Лиарна доела кашу, встала из-за стола, поманила Ингвара за собой. Вместе они вернулись в комнату художника, где девушка, уверенно направившись к шкафу, вытащила из-под кучи вещей на полке толстую книгу.
— Я такие видел, — кивнул Ингвар. — Милана показывала. Ты понимаешь, что там написано? Что это за язык?
— Нет. Знаю, что это не совсем язык, не буквенное письмо, прочитать его как обычную книгу нельзя. Эти книги не пишут руками и не печатают в типографии, их материал вовсе не пластик, как выглядит. Это овеществлённая информация. Нет, я не смогу объяснить, как это делается. Просто знаю.
— И зачем они?
— Сложно сказать. Художница… это она лежит там внизу. И это её автопортрет. Деян угадал.
— И что она такое?
— Человек, в какой-то мере. А в какой-то нет. Так же как эта книга в каком-то смысле тоже она.
— Дневник, что ли?
— Что-то вроде того. Но на совершенно другом уровне. Дневник, который она создавала каждой своей мыслью и каждым действием, точнее, информацией о них, но не как записи, а в чистом виде… Нет, не могу сказать, не нахожу слов. Для них это было естественно, как дышать, а у нас нет даже приблизительно схожих понятий.

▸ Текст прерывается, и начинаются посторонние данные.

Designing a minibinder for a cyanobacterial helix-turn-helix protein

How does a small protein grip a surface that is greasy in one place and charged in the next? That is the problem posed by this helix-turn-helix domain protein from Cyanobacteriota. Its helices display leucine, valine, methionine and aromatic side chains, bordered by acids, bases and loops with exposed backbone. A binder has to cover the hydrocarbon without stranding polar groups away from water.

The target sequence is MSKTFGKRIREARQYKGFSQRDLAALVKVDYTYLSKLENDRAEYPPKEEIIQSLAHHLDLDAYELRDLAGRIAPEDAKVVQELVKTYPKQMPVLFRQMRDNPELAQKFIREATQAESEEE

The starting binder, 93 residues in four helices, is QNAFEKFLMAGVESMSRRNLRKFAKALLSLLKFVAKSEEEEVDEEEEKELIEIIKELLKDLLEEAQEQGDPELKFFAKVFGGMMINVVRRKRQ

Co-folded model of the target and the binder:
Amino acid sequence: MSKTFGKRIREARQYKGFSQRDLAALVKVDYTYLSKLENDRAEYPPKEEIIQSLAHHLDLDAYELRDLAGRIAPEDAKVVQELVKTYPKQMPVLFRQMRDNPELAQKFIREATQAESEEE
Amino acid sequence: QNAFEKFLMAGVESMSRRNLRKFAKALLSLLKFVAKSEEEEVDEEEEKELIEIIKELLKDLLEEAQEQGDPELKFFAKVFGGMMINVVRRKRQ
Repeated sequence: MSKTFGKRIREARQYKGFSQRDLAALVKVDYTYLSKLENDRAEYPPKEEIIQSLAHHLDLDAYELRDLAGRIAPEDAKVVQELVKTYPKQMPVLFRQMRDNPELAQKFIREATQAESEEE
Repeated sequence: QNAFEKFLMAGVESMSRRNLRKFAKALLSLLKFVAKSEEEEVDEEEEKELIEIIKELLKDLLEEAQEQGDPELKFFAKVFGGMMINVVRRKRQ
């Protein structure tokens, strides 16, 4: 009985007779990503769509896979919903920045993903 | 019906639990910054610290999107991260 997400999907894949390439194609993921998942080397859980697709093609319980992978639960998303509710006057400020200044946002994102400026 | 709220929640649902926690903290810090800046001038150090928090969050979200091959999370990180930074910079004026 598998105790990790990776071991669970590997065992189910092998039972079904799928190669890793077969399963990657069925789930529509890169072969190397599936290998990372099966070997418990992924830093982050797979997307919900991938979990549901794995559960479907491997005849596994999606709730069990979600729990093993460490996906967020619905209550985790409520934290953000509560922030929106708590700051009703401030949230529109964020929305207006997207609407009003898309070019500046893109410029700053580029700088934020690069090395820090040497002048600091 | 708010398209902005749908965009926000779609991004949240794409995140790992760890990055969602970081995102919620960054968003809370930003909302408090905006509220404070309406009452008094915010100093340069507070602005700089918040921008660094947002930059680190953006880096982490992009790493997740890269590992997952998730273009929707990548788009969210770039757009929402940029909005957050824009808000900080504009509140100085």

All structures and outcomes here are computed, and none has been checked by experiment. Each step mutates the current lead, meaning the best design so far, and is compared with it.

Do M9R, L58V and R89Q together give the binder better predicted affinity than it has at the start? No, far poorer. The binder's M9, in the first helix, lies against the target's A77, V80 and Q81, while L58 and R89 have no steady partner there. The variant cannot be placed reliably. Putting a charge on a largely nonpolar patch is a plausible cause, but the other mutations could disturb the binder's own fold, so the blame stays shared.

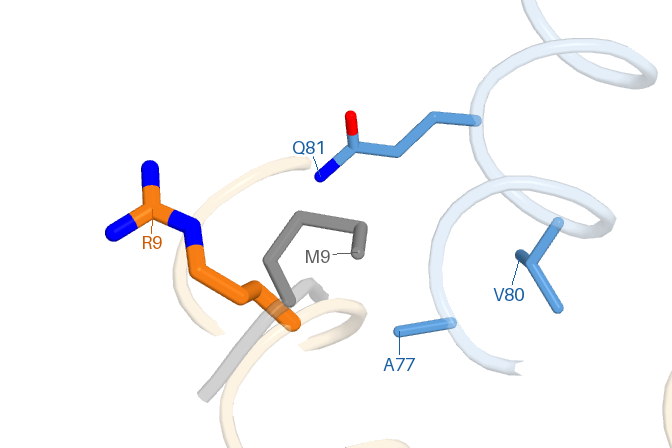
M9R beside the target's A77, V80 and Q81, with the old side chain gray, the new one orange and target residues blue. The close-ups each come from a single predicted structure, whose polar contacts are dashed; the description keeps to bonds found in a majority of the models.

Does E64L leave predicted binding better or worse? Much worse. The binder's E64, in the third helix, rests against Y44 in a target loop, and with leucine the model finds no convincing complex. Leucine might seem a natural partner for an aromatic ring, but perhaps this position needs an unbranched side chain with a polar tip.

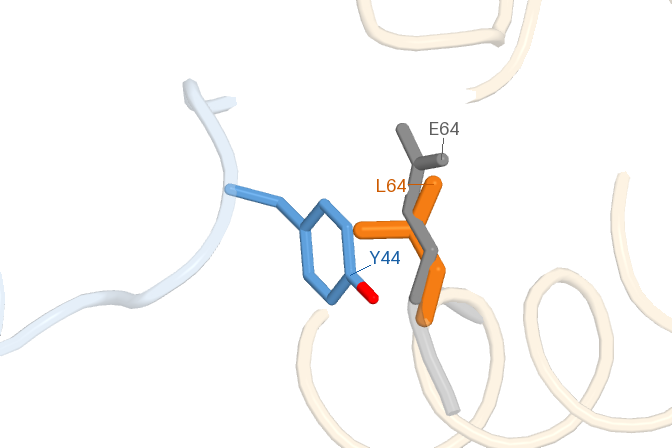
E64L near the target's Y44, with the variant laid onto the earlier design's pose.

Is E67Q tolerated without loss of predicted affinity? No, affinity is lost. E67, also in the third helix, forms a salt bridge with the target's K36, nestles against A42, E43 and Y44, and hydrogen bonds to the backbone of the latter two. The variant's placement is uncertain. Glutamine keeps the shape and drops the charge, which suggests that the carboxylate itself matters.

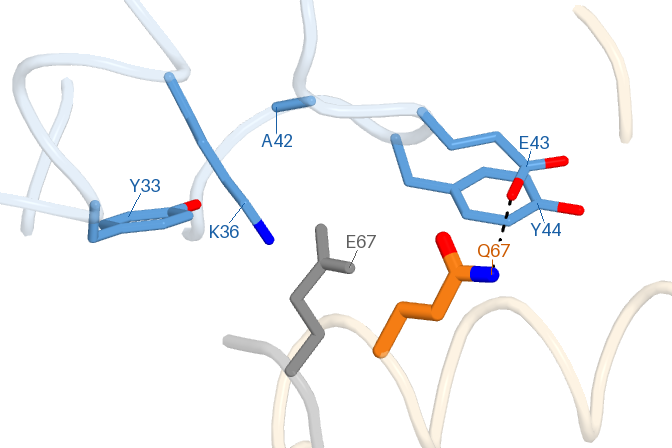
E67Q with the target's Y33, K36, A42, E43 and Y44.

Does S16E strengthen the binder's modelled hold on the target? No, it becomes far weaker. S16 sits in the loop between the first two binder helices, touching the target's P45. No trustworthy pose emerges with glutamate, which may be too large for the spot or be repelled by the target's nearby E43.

— И что это существо… эта художница делала тут? Одна, в подземелье?
— Жила. Рисовала. Тосковала по родине.
— Это её родной мир на картинах? Красиво. После такой роскоши унылые коридоры бункера… Зачем?
— Это был её долг. Её и таких, как она. Они делали здесь что-то очень важное. Настолько, что можно было пренебречь своей жизнью.
— Значит, Милана была права. Те, кто на другом конце провода, не люди.
— Мне показалось, что они вполне человечны, — ответила, подумав, Лиарна.
— Это не положительная характеристика, — покачал головой Ингвар. — И что с ними стало?
— Наверное, они умерли.
— Эта информация стоила твоей мигрени?